━━━━━ Data section

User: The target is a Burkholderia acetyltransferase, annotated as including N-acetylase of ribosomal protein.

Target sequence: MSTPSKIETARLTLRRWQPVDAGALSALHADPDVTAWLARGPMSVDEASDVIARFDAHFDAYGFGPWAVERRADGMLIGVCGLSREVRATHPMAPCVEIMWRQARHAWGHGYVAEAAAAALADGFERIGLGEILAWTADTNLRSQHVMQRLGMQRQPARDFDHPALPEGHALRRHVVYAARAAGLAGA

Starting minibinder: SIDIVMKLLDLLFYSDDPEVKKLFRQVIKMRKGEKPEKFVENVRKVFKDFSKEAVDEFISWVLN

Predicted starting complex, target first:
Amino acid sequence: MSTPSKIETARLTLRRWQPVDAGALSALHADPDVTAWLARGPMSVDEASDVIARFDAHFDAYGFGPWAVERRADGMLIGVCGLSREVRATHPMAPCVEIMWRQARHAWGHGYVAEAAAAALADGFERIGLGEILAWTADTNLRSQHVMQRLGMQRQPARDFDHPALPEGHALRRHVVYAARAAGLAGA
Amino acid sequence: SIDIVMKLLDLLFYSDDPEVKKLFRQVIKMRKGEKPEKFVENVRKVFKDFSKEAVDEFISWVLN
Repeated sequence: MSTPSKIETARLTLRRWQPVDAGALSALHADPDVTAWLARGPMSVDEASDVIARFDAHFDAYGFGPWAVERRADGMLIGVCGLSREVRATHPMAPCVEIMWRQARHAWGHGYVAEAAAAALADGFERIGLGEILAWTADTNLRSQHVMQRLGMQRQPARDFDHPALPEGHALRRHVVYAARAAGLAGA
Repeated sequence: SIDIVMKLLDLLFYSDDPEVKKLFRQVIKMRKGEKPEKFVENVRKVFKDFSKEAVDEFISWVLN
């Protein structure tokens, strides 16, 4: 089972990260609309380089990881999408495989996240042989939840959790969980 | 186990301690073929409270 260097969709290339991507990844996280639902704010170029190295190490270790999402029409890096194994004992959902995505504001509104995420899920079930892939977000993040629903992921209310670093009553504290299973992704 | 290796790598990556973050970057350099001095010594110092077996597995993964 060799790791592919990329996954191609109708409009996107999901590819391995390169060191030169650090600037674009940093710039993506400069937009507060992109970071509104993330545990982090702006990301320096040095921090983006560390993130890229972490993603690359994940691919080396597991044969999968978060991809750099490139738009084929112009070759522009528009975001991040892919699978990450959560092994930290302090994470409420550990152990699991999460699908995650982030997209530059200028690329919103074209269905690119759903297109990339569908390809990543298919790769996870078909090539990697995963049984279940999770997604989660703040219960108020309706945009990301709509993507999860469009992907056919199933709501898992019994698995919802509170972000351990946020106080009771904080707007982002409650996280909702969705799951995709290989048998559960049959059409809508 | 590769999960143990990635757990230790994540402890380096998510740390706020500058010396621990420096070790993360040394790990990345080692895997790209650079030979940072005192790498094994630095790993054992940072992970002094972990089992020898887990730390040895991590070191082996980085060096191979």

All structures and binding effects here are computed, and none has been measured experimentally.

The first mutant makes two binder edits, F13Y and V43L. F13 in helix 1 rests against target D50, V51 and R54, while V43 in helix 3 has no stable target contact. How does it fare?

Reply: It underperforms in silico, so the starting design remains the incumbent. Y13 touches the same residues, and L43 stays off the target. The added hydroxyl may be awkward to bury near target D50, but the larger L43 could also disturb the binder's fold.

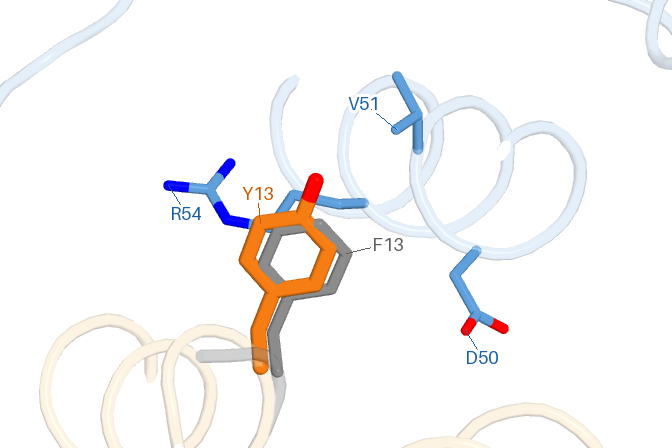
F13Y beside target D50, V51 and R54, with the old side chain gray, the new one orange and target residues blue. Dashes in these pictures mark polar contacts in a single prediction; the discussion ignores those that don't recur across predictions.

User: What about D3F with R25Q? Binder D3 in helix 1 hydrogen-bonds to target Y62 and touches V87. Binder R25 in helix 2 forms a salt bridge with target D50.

━━━━━━━━━━
━━━━━ Data section

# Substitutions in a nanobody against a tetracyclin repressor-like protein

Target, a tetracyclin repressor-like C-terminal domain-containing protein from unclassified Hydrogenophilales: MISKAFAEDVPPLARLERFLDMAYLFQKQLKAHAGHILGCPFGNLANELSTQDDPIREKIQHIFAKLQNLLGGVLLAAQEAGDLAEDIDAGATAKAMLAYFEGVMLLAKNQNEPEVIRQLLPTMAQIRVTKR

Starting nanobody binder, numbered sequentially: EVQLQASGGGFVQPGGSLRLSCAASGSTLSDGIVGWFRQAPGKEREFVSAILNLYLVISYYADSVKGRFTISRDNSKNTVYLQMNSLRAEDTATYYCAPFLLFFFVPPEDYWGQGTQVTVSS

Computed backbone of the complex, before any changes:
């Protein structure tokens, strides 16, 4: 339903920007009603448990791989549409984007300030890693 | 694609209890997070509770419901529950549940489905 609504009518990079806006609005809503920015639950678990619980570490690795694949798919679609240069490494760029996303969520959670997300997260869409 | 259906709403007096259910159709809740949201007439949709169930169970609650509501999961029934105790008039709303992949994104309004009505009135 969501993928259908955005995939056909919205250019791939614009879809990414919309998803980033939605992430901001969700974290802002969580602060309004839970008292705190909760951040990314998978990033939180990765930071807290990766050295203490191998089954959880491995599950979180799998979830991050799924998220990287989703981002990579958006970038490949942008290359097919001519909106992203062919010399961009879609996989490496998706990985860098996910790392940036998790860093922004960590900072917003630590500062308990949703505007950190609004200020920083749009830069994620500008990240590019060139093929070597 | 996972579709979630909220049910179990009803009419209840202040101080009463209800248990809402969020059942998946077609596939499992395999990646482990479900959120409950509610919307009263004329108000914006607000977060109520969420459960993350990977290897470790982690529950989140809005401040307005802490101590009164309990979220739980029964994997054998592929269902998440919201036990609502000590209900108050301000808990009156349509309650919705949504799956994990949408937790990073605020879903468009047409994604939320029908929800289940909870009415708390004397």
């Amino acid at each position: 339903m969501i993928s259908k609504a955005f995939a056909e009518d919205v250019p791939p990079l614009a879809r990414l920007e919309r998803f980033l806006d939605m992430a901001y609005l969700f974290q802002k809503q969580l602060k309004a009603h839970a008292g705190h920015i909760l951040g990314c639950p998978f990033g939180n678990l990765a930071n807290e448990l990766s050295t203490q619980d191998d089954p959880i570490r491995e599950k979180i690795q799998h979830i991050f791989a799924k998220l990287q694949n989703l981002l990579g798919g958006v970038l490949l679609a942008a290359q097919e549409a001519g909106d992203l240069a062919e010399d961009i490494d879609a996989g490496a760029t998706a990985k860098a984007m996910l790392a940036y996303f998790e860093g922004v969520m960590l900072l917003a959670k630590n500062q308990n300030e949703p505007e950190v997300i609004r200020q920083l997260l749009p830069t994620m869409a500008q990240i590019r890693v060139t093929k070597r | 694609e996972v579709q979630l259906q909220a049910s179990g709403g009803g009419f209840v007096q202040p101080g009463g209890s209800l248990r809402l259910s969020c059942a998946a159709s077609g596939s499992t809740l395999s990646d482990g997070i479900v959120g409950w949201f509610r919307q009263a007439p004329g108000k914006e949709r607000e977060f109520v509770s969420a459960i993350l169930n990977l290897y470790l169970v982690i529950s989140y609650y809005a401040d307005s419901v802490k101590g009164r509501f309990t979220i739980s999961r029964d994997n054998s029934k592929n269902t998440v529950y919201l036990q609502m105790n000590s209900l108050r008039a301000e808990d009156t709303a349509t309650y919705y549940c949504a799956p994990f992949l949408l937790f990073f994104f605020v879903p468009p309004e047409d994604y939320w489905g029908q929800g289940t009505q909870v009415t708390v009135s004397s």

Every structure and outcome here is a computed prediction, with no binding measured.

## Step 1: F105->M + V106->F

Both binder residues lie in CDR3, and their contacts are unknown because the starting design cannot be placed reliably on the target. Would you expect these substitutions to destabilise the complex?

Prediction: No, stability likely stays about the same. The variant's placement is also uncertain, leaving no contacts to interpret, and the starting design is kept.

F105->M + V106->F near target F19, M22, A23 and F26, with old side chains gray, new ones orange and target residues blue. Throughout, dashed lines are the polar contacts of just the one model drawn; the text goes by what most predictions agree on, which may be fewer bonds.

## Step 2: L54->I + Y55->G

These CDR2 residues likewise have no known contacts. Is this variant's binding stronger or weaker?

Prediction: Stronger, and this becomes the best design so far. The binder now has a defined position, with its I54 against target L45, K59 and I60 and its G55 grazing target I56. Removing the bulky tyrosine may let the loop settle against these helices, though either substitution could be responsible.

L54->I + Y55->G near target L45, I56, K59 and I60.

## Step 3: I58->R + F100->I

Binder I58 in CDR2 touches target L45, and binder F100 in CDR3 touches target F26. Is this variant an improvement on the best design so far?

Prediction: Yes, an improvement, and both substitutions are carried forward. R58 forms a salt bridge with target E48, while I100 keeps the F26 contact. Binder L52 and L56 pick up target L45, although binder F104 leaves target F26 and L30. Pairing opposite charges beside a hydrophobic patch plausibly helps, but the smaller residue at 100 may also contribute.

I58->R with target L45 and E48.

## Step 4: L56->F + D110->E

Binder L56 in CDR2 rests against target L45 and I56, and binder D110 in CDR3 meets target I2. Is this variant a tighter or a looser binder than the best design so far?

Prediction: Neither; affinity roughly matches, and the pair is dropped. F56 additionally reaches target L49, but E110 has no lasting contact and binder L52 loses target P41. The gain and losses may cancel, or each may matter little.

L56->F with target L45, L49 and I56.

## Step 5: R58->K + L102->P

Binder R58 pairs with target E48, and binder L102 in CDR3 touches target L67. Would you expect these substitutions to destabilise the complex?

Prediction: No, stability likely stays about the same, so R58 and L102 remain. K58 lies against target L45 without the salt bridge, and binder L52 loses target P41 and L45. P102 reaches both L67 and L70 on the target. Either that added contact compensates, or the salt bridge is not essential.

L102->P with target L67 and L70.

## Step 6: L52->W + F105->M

━━━━━━━━━━
━━━━━ Data section

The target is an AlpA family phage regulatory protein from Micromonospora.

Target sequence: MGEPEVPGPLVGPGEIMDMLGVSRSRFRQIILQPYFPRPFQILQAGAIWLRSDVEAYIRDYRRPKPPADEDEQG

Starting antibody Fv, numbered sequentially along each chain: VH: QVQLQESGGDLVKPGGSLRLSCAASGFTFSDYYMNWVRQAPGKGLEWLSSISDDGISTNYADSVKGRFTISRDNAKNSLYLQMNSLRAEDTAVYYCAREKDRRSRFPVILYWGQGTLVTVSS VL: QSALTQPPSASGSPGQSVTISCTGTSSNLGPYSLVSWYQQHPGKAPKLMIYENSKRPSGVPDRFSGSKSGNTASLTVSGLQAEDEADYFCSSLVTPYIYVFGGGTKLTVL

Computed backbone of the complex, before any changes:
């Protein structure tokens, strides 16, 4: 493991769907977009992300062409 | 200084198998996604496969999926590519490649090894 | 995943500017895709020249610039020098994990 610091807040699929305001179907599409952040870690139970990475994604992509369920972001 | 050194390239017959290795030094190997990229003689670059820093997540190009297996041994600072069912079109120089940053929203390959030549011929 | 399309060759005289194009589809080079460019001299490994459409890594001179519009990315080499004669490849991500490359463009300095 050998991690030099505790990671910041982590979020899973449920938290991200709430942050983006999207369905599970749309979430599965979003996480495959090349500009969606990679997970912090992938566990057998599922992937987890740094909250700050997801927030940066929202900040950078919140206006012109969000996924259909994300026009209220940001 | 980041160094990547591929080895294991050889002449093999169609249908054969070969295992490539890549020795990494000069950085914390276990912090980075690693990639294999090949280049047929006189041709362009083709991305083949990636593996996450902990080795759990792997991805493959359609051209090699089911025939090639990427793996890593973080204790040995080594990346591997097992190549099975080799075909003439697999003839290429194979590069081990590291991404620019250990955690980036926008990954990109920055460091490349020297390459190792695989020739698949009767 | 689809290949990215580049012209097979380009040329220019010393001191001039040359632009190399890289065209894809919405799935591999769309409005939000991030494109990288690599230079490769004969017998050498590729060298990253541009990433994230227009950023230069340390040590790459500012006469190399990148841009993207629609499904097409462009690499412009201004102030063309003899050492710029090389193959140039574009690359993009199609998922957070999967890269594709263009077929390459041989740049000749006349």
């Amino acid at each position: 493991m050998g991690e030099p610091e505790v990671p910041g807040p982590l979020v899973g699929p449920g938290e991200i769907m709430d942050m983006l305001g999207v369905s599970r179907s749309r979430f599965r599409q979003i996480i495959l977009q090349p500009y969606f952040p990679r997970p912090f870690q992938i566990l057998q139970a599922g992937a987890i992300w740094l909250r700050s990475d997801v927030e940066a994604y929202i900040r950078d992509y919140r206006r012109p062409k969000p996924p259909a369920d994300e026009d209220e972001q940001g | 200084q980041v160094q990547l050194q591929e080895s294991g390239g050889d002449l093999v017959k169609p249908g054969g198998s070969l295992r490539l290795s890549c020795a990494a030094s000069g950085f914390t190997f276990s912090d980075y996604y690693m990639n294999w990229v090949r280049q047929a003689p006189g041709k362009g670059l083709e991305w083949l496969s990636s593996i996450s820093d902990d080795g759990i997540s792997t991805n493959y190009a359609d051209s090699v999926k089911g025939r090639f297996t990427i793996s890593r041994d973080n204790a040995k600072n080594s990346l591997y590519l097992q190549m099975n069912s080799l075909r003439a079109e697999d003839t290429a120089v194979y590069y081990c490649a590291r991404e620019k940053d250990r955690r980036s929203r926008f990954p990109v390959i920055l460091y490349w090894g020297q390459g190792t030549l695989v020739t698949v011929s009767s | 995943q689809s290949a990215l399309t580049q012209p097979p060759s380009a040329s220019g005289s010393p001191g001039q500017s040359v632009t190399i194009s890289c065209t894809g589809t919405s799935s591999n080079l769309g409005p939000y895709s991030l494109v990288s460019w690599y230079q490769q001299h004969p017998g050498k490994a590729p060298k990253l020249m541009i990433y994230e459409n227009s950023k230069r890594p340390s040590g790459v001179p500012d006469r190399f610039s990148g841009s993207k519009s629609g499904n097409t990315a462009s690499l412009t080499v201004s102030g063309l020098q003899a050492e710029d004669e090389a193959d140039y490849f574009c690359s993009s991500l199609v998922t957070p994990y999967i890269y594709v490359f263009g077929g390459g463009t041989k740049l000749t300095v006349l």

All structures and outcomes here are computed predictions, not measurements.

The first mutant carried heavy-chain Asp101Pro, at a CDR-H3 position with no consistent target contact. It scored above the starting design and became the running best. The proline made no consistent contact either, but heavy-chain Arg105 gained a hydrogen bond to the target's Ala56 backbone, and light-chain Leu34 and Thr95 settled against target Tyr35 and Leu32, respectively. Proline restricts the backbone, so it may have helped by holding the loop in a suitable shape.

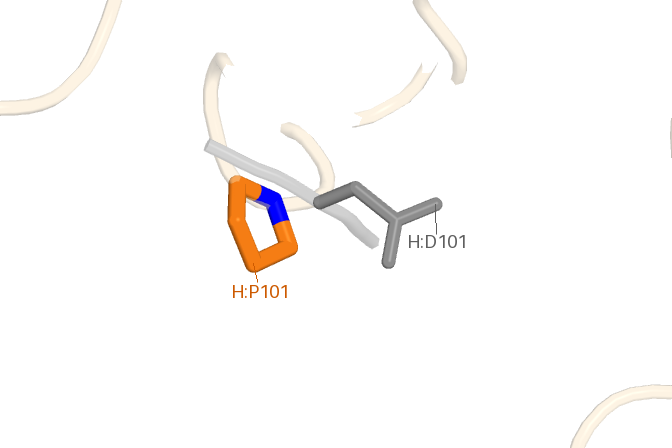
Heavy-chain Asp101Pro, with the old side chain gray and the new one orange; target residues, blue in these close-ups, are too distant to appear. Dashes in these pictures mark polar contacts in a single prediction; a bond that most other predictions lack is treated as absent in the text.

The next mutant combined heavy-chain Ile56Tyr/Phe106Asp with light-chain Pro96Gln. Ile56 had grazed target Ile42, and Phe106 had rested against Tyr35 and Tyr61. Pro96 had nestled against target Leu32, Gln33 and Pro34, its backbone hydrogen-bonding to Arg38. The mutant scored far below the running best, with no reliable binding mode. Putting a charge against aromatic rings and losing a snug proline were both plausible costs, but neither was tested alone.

━━━━━━━━━━

**Exercise details**: The lines above starting at the one that contains "Prediction: Yes, an" and ending at the one that contains "## Step 5: R58->K + L102->P" must be transcribed exactly, and no other lines may appear.

**Response to this exercise**:
Prediction: Yes, an improvement, and both substitutions are carried forward. R58 forms a salt bridge with target E48, while I100 keeps the F26 contact. Binder L52 and L56 pick up target L45, although binder F104 leaves target F26 and L30. Pairing opposite charges beside a hydrophobic patch plausibly helps, but the smaller residue at 100 may also contribute.

I58->R with target L45 and E48.

## Step 4: L56->F + D110->E

Binder L56 in CDR2 rests against target L45 and I56, and binder D110 in CDR3 meets target I2. Is this variant a tighter or a looser binder than the best design so far?

Prediction: Neither; affinity roughly matches, and the pair is dropped. F56 additionally reaches target L49, but E110 has no lasting contact and binder L52 loses target P41. The gain and losses may cancel, or each may matter little.

L56->F with target L45, L49 and I56.

## Step 5: R58->K + L102->P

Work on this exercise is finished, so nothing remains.